--- Task requirements ---
Nothing but the lines from the one containing "## Trial 1: F76→M" to the end of the records that follow should be transcribed, each exactly, with the pictures left out.

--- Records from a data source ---

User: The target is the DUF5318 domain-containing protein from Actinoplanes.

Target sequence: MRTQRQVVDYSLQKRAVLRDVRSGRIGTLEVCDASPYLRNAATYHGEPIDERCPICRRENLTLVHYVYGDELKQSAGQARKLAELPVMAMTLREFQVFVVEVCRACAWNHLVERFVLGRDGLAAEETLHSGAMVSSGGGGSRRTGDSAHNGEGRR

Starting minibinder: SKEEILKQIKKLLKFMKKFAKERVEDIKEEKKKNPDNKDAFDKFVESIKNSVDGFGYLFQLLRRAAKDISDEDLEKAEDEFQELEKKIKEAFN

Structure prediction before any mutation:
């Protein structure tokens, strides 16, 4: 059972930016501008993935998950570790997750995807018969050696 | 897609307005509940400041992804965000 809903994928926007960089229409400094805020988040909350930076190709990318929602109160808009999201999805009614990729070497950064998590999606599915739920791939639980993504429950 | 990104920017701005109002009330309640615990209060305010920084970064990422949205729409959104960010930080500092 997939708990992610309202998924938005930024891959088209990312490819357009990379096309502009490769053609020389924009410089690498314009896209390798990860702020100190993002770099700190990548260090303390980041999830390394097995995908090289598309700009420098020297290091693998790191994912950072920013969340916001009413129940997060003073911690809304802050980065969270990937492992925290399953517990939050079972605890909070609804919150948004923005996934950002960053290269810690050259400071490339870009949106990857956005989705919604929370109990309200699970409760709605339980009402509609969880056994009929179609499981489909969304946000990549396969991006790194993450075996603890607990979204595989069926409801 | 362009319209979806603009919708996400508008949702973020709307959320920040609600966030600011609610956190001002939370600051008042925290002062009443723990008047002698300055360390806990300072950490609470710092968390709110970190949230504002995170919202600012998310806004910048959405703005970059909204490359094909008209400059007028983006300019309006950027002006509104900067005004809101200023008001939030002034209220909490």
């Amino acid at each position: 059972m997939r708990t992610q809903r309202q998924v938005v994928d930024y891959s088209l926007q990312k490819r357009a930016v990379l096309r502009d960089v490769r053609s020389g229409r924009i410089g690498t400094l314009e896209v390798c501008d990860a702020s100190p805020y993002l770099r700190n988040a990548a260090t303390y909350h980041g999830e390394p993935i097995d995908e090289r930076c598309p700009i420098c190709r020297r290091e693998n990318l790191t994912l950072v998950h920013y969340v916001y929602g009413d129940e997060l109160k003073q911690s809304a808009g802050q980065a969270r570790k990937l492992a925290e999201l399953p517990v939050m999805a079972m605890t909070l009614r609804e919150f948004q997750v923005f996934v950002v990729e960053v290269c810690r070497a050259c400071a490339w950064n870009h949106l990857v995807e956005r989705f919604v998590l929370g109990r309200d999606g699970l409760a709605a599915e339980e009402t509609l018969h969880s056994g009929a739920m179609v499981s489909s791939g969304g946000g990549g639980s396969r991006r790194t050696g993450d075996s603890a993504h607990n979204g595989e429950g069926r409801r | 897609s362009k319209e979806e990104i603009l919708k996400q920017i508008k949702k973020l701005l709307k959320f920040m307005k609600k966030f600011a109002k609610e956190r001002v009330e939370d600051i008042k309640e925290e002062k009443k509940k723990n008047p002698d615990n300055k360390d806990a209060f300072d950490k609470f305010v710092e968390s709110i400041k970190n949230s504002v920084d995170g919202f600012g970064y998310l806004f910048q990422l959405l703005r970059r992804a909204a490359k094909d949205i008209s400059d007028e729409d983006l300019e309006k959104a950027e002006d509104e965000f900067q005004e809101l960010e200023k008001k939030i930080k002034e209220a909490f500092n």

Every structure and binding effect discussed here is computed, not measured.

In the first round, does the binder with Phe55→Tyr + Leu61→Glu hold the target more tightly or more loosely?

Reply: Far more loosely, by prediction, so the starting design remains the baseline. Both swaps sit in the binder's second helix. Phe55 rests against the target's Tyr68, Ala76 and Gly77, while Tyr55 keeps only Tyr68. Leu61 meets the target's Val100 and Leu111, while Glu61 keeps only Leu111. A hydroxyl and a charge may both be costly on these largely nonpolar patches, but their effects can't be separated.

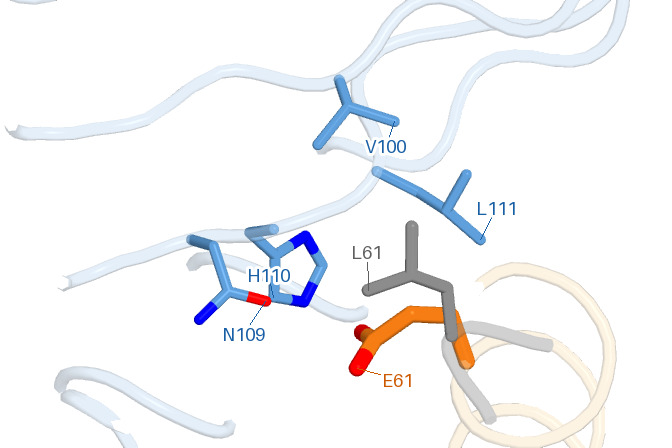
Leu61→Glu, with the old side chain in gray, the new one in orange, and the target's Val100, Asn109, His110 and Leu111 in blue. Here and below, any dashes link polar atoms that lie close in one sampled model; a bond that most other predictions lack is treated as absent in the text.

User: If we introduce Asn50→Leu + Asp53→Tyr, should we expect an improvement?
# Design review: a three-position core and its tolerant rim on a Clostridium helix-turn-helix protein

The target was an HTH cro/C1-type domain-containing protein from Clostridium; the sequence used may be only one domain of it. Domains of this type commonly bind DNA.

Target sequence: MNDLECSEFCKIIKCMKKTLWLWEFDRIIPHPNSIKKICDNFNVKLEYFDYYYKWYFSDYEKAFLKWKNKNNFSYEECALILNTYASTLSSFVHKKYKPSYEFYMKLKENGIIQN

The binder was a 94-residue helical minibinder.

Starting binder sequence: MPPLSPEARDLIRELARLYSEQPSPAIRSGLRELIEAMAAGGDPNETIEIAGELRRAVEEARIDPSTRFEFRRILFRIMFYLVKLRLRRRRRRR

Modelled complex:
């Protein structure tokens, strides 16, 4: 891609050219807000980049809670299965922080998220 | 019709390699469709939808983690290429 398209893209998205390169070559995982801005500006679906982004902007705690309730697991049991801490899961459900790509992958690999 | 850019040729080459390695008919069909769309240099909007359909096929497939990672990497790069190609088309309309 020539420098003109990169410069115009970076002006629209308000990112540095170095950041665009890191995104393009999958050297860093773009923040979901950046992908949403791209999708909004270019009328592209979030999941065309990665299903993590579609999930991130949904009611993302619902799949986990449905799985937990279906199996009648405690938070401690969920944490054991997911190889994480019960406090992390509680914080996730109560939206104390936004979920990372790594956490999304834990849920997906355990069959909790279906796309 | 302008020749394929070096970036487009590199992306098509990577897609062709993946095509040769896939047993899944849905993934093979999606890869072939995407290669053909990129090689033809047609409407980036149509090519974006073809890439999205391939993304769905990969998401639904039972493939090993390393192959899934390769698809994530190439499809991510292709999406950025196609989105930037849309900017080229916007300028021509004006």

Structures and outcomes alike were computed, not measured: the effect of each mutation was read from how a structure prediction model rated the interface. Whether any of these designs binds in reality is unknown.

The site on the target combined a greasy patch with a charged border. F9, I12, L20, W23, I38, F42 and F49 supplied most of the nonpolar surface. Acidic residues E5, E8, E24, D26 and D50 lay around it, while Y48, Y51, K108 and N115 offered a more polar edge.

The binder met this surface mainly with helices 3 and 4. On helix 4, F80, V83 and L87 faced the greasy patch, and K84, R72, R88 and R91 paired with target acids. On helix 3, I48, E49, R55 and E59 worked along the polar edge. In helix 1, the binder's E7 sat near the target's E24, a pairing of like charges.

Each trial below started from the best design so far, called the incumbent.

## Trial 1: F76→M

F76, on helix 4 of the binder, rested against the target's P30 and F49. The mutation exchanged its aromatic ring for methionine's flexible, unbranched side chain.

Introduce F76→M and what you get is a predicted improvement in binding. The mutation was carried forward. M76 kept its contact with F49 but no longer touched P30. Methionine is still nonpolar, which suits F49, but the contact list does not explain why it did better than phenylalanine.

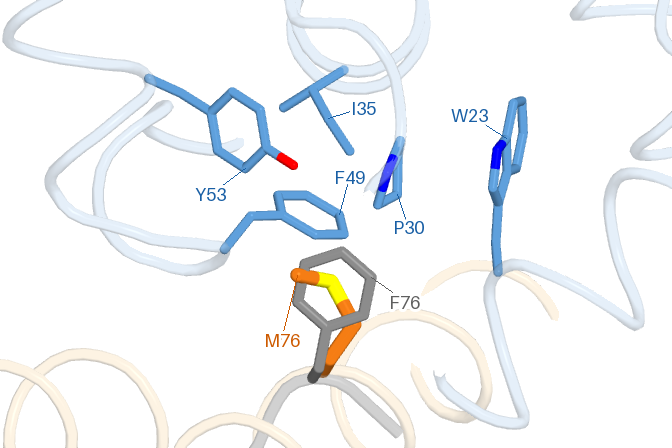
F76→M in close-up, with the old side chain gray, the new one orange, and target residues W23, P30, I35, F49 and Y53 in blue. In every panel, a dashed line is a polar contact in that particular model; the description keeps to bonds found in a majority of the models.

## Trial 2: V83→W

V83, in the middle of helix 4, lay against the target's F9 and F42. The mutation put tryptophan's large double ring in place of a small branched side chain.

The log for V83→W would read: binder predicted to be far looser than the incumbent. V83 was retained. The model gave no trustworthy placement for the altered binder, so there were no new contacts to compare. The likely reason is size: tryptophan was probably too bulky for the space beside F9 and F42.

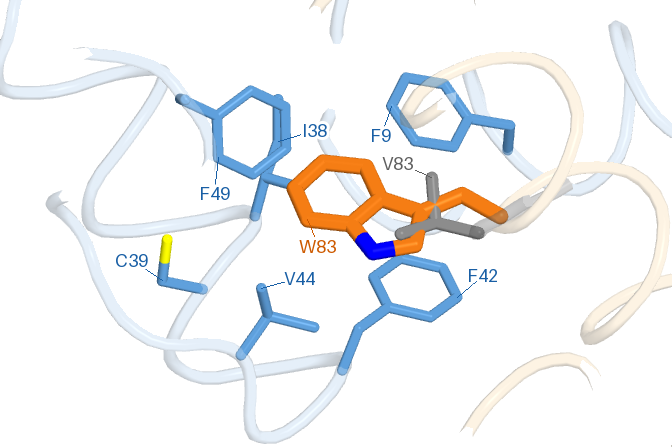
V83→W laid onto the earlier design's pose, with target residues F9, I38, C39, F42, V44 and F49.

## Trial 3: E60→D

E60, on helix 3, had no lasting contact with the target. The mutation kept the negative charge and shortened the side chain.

--- Solution to this task ---
## Trial 1: F76→M

F76, on helix 4 of the binder, rested against the target's P30 and F49. The mutation exchanged its aromatic ring for methionine's flexible, unbranched side chain.

Introduce F76→M and what you get is a predicted improvement in binding. The mutation was carried forward. M76 kept its contact with F49 but no longer touched P30. Methionine is still nonpolar, which suits F49, but the contact list does not explain why it did better than phenylalanine.

F76→M in close-up, with the old side chain gray, the new one orange, and target residues W23, P30, I35, F49 and Y53 in blue. In every panel, a dashed line is a polar contact in that particular model; the description keeps to bonds found in a majority of the models.

## Trial 2: V83→W

V83, in the middle of helix 4, lay against the target's F9 and F42. The mutation put tryptophan's large double ring in place of a small branched side chain.

The log for V83→W would read: binder predicted to be far looser than the incumbent. V83 was retained. The model gave no trustworthy placement for the altered binder, so there were no new contacts to compare. The likely reason is size: tryptophan was probably too bulky for the space beside F9 and F42.

V83→W laid onto the earlier design's pose, with target residues F9, I38, C39, F42, V44 and F49.

## Trial 3: E60→D

E60, on helix 3, had no lasting contact with the target. The mutation kept the negative charge and shortened the side chain.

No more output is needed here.